■ Problem statement ■
Your job is to print, exactly, the lines in the data below from the line with "Leu103 still covers" through the line with "## K58I and K104R", both included, and to omit any picture.

■ Items from a data source ■
——
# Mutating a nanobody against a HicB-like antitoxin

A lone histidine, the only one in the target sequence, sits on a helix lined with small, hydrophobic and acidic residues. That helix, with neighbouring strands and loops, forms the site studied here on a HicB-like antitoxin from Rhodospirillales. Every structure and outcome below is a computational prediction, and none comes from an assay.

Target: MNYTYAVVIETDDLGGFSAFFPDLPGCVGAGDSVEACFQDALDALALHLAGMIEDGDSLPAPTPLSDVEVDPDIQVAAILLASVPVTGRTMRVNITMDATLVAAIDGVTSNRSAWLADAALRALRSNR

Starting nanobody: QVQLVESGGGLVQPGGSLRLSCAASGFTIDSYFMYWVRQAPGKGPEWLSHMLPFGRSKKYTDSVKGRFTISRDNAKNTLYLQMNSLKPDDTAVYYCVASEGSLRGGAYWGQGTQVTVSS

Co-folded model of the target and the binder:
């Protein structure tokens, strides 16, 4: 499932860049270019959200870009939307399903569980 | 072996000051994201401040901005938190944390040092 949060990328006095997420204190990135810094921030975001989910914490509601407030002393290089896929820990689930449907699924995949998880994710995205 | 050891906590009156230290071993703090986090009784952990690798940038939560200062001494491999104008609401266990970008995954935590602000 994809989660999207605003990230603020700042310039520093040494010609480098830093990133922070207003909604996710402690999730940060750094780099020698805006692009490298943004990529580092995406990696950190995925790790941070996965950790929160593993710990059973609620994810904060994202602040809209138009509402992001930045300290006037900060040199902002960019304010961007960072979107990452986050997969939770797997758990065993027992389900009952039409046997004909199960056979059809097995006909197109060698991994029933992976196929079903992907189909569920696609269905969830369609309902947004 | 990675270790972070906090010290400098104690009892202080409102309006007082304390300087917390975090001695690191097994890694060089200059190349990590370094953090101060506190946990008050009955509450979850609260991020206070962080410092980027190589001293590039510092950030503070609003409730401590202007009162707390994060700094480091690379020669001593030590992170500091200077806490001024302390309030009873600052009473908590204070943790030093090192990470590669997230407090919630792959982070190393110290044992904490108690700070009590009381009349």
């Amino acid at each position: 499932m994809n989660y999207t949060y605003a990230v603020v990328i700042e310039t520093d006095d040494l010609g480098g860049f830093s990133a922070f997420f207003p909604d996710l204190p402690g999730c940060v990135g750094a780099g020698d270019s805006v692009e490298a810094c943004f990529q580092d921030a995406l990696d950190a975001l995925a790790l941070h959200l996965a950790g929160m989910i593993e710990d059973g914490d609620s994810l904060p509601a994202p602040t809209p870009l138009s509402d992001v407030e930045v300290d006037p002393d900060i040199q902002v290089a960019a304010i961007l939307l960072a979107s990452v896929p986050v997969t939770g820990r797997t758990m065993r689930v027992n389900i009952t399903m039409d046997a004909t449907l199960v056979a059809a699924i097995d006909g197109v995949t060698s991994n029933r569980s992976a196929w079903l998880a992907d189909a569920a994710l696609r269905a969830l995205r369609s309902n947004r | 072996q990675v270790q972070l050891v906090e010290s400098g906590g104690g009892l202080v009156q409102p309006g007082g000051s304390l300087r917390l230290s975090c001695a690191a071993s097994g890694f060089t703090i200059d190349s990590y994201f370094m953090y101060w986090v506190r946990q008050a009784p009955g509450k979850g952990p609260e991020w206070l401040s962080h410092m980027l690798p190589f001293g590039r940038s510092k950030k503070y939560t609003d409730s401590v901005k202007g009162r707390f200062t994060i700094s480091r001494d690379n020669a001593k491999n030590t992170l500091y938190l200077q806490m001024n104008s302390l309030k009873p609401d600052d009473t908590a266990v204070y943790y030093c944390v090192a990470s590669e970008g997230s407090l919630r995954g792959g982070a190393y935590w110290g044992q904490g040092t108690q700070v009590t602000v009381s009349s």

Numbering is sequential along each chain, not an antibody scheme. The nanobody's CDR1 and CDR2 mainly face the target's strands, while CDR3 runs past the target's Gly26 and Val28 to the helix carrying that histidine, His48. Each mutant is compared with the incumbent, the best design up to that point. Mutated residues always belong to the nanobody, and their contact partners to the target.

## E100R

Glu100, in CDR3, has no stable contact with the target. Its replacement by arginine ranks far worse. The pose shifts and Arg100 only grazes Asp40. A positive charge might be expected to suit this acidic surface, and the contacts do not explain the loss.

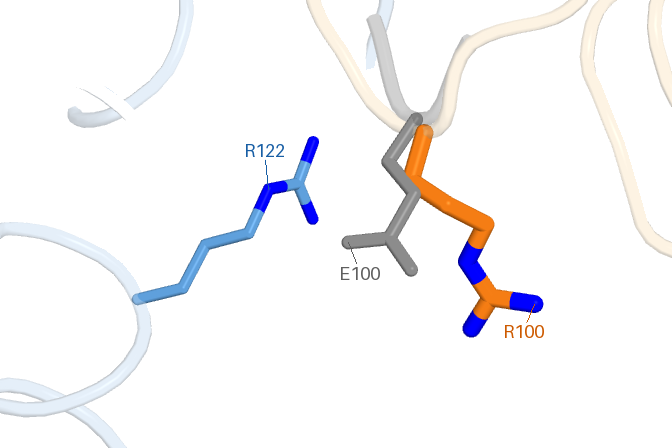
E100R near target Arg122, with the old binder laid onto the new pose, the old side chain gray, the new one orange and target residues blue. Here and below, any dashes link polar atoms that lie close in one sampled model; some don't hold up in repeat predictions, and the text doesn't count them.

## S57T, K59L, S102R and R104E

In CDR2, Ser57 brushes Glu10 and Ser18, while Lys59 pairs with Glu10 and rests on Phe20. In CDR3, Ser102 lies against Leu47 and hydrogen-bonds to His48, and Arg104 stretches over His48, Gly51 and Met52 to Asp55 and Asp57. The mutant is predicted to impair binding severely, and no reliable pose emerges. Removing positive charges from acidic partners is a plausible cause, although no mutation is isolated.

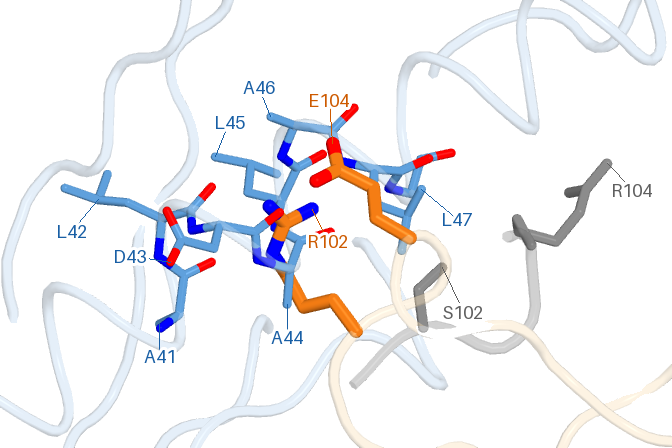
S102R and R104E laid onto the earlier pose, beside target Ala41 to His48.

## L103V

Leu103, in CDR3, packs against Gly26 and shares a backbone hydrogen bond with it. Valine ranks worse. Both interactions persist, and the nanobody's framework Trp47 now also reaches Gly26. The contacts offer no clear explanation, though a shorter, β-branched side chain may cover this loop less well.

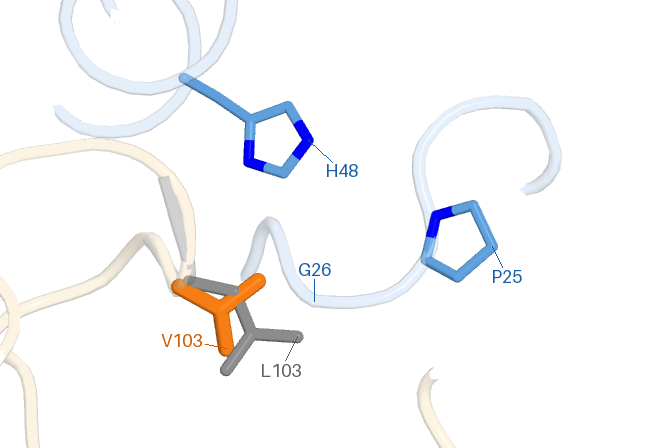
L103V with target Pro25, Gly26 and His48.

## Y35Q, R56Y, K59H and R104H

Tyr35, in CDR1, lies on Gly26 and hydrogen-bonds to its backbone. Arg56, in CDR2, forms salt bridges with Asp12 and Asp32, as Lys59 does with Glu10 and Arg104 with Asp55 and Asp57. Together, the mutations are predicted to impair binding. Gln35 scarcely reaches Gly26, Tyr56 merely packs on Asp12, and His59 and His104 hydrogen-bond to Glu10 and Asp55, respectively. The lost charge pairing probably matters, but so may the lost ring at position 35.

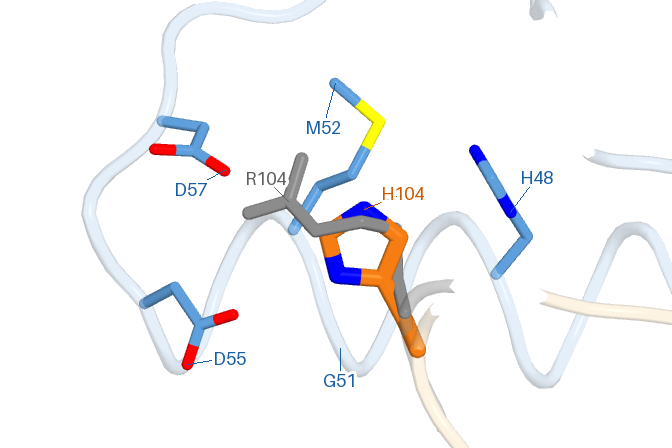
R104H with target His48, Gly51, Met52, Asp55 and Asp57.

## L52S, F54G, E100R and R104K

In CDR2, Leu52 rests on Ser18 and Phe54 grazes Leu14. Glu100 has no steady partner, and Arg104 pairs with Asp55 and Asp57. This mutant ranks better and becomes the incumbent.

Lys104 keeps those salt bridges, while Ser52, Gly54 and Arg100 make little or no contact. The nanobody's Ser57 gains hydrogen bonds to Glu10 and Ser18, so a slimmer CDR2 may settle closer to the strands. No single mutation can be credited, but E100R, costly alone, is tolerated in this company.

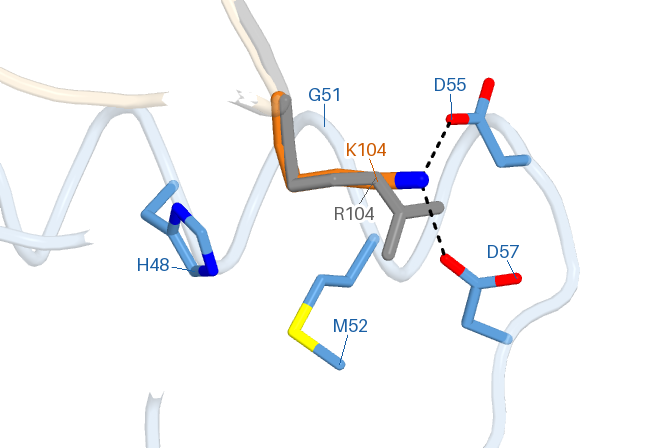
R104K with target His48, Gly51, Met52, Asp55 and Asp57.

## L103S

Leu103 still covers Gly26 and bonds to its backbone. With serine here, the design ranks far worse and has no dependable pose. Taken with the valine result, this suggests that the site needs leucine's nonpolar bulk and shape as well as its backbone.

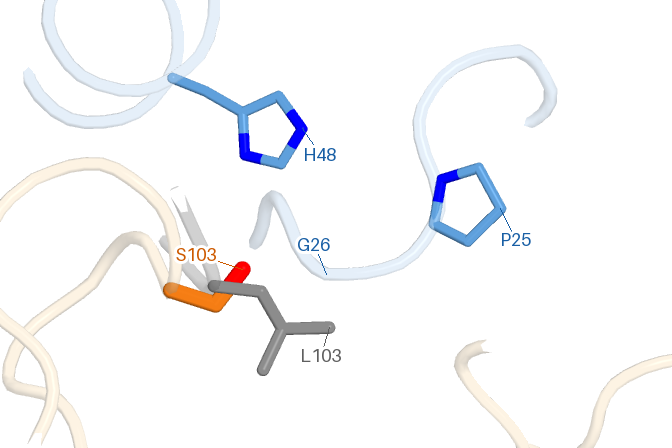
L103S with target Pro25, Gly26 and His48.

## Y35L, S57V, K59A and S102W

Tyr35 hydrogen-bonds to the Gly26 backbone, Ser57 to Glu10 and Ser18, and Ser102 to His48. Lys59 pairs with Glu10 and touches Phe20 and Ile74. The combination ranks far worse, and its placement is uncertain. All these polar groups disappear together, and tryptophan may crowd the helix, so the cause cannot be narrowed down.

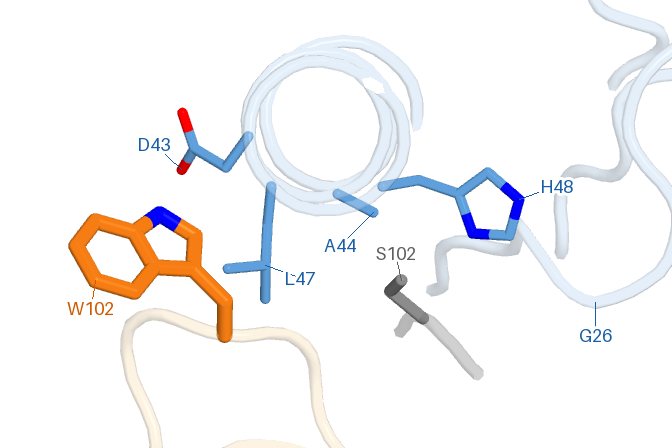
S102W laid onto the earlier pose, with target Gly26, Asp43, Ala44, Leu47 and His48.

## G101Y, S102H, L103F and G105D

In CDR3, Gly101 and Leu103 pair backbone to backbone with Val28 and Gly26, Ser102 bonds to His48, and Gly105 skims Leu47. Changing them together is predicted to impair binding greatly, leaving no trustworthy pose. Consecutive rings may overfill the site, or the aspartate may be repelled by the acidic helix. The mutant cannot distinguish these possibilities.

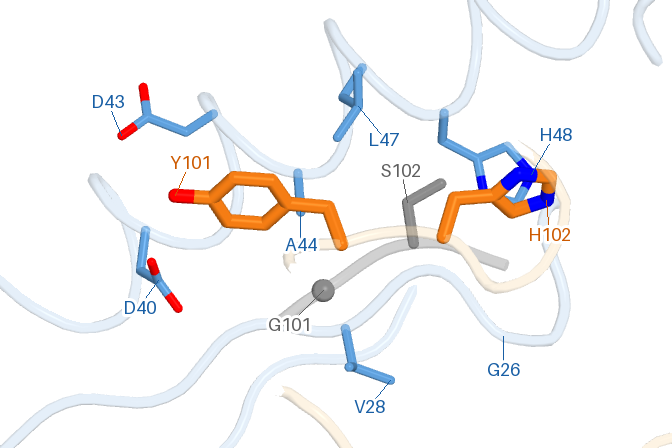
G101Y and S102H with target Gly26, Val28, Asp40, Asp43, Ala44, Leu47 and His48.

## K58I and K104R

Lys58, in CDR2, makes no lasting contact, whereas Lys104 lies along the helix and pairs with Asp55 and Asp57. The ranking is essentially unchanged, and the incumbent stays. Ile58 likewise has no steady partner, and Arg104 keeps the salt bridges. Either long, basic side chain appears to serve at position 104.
——
■ Answer to this task ■
Leu103 still covers Gly26 and bonds to its backbone. With serine here, the design ranks far worse and has no dependable pose. Taken with the valine result, this suggests that the site needs leucine's nonpolar bulk and shape as well as its backbone.

L103S with target Pro25, Gly26 and His48.

## Y35L, S57V, K59A and S102W

Tyr35 hydrogen-bonds to the Gly26 backbone, Ser57 to Glu10 and Ser18, and Ser102 to His48. Lys59 pairs with Glu10 and touches Phe20 and Ile74. The combination ranks far worse, and its placement is uncertain. All these polar groups disappear together, and tryptophan may crowd the helix, so the cause cannot be narrowed down.

S102W laid onto the earlier pose, with target Gly26, Asp43, Ala44, Leu47 and His48.

## G101Y, S102H, L103F and G105D

In CDR3, Gly101 and Leu103 pair backbone to backbone with Val28 and Gly26, Ser102 bonds to His48, and Gly105 skims Leu47. Changing them together is predicted to impair binding greatly, leaving no trustworthy pose. Consecutive rings may overfill the site, or the aspartate may be repelled by the acidic helix. The mutant cannot distinguish these possibilities.

G101Y and S102H with target Gly26, Val28, Asp40, Asp43, Ala44, Leu47 and His48.

## K58I and K104R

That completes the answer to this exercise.